- Exercise -
The reply to the records below should contain exactly the lines from the line with "The structures and" through the line with "Researcher: I'm worried", and nothing besides.

- Data -

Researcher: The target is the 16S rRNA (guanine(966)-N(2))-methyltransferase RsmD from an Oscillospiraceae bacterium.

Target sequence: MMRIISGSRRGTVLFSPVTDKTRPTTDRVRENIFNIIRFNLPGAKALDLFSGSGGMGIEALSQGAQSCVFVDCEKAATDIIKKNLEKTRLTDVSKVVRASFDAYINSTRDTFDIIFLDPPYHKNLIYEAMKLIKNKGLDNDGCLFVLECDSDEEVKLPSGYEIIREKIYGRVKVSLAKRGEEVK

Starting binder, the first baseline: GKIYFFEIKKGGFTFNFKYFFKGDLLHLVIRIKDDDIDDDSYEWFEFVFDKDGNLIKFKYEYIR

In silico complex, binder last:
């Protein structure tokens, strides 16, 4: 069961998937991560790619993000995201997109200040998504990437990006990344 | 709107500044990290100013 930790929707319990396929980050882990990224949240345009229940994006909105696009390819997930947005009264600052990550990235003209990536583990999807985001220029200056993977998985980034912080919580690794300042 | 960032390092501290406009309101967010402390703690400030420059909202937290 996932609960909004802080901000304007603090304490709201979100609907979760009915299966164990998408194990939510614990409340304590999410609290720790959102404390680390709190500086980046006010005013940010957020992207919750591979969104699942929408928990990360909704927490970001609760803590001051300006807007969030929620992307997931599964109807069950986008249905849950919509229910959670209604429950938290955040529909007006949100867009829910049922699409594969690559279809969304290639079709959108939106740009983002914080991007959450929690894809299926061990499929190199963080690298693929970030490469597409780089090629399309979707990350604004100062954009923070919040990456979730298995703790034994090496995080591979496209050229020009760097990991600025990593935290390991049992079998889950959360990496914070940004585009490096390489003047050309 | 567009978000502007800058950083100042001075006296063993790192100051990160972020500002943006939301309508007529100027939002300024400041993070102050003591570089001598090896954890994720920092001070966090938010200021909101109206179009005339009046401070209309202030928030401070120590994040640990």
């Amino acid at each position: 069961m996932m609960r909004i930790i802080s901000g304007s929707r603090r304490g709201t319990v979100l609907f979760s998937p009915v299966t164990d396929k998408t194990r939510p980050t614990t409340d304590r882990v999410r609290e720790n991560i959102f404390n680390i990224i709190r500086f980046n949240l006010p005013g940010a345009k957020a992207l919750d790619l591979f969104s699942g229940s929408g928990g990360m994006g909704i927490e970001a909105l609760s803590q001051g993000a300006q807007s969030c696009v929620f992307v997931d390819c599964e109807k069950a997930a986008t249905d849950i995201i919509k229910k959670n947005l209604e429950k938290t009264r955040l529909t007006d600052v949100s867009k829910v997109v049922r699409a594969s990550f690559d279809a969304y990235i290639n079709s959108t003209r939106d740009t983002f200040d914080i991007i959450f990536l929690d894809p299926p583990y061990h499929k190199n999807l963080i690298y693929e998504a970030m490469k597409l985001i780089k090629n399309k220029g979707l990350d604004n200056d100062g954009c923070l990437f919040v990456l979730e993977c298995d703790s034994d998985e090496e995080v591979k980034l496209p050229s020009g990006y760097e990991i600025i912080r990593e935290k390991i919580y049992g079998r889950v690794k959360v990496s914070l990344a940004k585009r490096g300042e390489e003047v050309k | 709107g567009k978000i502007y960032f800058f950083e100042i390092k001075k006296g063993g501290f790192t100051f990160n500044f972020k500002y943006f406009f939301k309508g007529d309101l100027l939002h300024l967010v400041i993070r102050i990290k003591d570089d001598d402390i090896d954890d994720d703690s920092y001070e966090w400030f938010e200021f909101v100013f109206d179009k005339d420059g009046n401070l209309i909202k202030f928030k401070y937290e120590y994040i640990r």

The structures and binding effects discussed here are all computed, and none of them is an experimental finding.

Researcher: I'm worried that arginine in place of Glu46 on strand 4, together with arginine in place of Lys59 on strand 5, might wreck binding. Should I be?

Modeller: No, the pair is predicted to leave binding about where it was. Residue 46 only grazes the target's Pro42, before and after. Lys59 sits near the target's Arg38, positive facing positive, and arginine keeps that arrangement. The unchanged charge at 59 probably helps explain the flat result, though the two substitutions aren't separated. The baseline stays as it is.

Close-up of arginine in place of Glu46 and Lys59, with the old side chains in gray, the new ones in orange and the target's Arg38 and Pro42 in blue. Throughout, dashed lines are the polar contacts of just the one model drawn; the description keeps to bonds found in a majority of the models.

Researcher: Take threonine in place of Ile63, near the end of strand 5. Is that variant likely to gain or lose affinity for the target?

- Response area -
The structures and binding effects discussed here are all computed, and none of them is an experimental finding.

Researcher: I'm worried that arginine in place of Glu46 on strand 4, together with arginine in place of Lys59 on strand 5, might wreck binding. Should I be?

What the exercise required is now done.